The realization that no growth lasts forever also has a healing effect. This also applies to our own artistic work. Taking a breather from the eternal higher, further, faster offers the chance to rethink many things, take a fresh look at the old and gather strength for the new.

This eternal competition saps our strength. Driven and rushed, panting for recognition and visibility, we block our view of what we actually want and hope for ourselves. Yet our own work should not primarily be created for others. After all, every work is essentially a self-portrait. We can never create anything else with our art. Of course, it is a great pleasure when our work is appreciated by others. But if we only create the work that we think others want, then we lose ourselves in it. Because with every work, we bring a piece of ourselves into the world. Every painting is a mirror, every sculpture, every performance, every composition shows a facet of ourselves. We can find ourselves in our creations.
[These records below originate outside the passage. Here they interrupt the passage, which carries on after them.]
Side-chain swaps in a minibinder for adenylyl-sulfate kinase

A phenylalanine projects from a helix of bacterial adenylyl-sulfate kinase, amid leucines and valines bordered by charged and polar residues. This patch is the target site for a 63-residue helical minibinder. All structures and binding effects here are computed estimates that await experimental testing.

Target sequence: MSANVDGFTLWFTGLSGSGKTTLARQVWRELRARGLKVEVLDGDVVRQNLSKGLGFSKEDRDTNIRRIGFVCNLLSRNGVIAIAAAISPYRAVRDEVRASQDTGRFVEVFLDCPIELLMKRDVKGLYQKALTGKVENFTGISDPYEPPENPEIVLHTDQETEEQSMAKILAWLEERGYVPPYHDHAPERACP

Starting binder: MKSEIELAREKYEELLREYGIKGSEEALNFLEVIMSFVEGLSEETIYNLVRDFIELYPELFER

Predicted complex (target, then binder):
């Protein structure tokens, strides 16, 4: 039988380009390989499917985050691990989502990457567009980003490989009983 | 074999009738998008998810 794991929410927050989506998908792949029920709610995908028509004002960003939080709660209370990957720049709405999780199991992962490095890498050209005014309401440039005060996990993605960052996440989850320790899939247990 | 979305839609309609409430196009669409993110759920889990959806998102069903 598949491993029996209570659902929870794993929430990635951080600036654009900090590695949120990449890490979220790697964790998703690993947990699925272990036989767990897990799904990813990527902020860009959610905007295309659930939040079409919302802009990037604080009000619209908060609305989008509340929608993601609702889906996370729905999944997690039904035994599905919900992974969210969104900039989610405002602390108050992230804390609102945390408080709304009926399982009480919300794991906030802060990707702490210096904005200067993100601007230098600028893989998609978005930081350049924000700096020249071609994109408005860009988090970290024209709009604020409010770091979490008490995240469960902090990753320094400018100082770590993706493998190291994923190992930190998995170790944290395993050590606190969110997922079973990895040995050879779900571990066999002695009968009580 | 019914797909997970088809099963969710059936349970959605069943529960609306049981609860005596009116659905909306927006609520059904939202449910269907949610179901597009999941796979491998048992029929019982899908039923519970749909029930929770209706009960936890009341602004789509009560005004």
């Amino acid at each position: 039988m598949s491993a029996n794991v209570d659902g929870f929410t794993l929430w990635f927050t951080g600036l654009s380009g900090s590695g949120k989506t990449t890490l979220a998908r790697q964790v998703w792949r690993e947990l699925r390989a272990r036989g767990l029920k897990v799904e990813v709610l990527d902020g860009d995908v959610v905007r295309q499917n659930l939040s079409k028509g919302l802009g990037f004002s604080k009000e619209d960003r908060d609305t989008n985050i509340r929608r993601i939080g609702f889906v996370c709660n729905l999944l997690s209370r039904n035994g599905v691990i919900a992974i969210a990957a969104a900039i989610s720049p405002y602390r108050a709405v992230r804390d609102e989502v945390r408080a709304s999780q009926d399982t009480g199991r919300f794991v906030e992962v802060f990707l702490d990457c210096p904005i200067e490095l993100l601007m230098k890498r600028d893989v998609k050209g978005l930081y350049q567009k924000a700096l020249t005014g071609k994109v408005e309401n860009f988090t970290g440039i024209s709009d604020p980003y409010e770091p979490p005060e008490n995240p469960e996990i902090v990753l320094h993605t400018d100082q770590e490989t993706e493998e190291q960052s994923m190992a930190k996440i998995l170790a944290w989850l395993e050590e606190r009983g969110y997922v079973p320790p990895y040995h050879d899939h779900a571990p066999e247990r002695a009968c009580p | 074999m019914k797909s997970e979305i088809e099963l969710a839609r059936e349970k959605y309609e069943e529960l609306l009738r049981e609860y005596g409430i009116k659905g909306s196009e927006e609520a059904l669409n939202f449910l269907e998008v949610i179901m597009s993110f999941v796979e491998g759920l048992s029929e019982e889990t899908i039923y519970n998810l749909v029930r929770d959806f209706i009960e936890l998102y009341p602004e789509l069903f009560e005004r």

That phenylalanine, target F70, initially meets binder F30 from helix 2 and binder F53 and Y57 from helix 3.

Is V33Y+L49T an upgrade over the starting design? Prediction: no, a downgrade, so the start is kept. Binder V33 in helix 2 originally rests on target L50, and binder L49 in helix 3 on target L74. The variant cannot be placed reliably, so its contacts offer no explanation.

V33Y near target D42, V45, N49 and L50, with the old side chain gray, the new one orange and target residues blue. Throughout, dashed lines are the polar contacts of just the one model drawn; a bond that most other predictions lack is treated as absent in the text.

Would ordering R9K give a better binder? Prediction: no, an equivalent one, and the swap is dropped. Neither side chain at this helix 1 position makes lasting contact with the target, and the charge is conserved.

Making my own work more beautiful in order to appear pleasing, making it ugly in order to shock, overloading it with messages in order to instruct, becoming increasingly shrill in order to attract attention…there are many ways to distance myself from myself with my own work. Of course, any of these ways can also be the right way to express myself. But every now and then it’s good to take a step back and ask myself: is my work still serving me? Because it’s not that easy to assign the many voices in my head: What do I want myself? And what do I allow to whisper to me?

November is a good time to ask myself these questions. I withdraw myself. I trust that the world will continue to turn on its own for a moment. I review the events of the past. Most things just want to be looked at so that they can dissolve into pleasure. This is my time.

Incidentally, white plays a major role in all my collages – especially if they are to be photographed. Because the white balance of the camera shows that white is not always white. The paper I prefer to work on is not pure white, but rather a natural, warm white. And with the first splash of color that I apply, the camera can possibly recolor the entire scene by giving the white a green tint or a red tint. Or the entire photographed work may take on a cold blue cast – depending on the smallest color accents I have placed in the work. Then it requires the photographer‘s intuition to restore the correct white. With this motif, I thought I was working with a clearly white Deutzie flower. The macro shot reveals the complexity and depth of even the smallest of shapes and colors. The petals may appear mainly white, but they sit in their fresh green calyx, which I have turned into a bird’s head here.

This tiny bird reminds me of the famous shot of Marilyn Monroe in a white dress standing on a ventilation shaft. But of course it should be emphasized that any similarities with real people are purely coincidental. Here as the little Monroe magpie.